Poklonnaya Hill (Victory Park): 1812 on Grand Scale
As the story goes, Napoleon, upon his Army’s invasion of Moscow proper, posted atop Poklonnaya Hill and waited for the Russians to bring him the keys to the city.[1]
They never did. As a symbolic nod to this moment, the Soviets decided to develop the area as a kind of open-air museum to the 1812 victory. Beginning in the 1960s, a suite of projects brought different commemorations of The Patriotic War, from across the city, to this centralized area. The Triumphal Arch was relocated nearby the hill. Franz Roubaud’s Battle of Borodino was installed in the area. In the 1990s, an obelisk was erected whose exact height is 141.8 meters, 10 cm for every day of the war. In the post-Soviet period, an Orthodox church, a memorial mosque, and a Holocaust Memorial Synagogue were all build on the premises.
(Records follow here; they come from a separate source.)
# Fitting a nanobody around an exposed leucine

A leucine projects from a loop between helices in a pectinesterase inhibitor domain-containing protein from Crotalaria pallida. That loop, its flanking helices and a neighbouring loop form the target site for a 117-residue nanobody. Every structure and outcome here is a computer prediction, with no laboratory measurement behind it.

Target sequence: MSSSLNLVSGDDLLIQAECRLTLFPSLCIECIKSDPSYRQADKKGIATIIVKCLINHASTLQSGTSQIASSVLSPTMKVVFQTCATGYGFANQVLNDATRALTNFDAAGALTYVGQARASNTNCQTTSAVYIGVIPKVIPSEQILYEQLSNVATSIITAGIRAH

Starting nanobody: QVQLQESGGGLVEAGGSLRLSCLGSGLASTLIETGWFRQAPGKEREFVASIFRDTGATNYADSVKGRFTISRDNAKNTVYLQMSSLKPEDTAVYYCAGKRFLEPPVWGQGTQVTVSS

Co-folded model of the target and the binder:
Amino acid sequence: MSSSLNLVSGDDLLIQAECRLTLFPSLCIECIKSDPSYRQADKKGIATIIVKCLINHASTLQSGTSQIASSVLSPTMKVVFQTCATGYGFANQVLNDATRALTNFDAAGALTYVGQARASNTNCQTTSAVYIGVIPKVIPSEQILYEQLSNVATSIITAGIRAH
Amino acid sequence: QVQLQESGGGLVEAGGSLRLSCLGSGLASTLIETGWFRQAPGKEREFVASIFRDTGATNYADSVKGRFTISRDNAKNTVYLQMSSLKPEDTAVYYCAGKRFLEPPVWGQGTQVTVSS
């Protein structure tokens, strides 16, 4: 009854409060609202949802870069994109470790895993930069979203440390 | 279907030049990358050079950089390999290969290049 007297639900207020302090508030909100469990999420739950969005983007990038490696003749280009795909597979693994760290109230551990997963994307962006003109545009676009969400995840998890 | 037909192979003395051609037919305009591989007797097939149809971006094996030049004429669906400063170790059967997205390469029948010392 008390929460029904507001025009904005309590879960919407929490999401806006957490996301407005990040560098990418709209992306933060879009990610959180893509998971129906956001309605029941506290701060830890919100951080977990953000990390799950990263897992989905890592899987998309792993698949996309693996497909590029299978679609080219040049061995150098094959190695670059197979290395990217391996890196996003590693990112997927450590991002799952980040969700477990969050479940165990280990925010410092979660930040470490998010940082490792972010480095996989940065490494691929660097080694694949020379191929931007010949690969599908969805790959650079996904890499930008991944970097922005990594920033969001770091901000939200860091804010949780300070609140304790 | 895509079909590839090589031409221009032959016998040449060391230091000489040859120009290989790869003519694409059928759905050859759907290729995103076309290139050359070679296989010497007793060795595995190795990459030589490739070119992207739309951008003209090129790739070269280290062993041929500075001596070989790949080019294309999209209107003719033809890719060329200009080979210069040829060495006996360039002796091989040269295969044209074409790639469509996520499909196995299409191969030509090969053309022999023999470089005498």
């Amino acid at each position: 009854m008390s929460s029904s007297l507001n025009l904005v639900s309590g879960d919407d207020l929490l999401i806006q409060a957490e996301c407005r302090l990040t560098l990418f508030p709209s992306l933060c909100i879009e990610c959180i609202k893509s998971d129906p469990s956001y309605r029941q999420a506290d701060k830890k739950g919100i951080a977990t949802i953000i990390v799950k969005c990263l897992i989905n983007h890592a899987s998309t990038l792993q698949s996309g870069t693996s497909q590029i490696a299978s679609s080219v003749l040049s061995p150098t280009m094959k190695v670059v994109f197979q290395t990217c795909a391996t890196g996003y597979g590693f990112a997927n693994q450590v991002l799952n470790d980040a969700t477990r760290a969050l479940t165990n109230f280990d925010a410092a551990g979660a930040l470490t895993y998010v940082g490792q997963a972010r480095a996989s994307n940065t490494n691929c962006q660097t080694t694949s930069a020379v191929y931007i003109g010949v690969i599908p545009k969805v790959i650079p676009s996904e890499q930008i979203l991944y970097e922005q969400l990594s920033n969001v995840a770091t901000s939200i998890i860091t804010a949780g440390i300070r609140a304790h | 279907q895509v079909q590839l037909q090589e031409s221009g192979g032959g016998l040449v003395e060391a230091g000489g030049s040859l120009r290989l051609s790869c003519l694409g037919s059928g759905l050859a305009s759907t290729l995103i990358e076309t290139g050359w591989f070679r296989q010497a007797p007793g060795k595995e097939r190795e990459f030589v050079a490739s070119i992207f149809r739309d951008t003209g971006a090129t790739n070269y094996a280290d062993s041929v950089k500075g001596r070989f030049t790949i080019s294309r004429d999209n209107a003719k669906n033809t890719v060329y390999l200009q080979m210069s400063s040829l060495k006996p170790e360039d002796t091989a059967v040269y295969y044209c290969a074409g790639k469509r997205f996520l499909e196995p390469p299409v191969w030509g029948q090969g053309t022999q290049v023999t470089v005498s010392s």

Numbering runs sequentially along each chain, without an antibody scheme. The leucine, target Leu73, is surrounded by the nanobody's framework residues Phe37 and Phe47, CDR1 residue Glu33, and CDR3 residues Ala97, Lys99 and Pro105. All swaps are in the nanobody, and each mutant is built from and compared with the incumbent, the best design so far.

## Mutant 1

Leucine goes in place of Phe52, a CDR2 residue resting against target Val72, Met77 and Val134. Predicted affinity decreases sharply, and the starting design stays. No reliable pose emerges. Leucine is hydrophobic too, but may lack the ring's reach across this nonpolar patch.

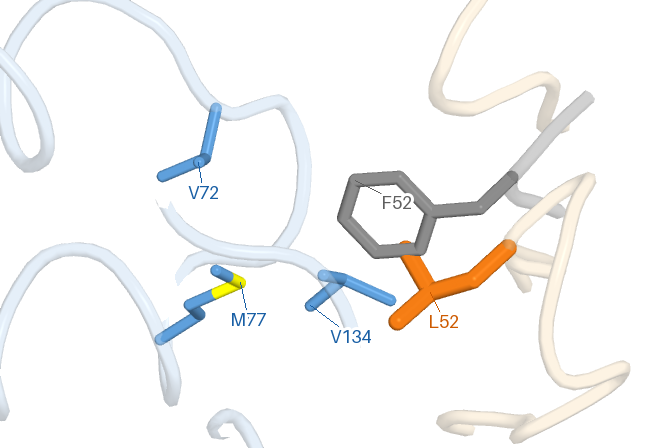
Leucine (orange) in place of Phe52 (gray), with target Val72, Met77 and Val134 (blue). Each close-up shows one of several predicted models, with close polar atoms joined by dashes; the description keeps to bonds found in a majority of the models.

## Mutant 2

The vast scale and non-ornamental monumentality of Victory Park distinguish it as the most distinctly Soviet-seeming commemoration of the Patriotic War of 1812 in Moscow. Its monuments eschew the glittering romantic excess that we find in the monuments of earlier periods in favor of a sheer impression of size. The commemorative site is structured as a “park” and is intended to be occupied by people, but the scale of the park seems to lack a sense of humanism. That is, there seems to be little for people to interact with on a reasonable human scale and little to encourage engagement with the environment and with other people in the park. It massive open space for demonstration and parade creates vacuum in the urban fabric. It’s somewhat alienating. Insofar as this can be read as a distinctly Soviet monumentality, it seems as if Victory Park almost is intended to express the power of the state in relation to its people – its power to overcome history and bring diverse relics from across time to one place, its power massive monuments (whose monumentality is encoded in the exact specifications of its verticality) – all of which loom large around the visitors.
[1] Information on Poklonnaya Hill from Murrell, Berton Kathleen, et al. “Moscow – Cultural Life.” Encyclopedia Britannica. 2016. Online.
Wikipedia contributors. "Poklonnaya Hill." Wikipedia, The Free Encyclopedia. Wikipedia, The Free Encyclopedia, 11 Dec. 2016. Web. 11 Dec. 2016.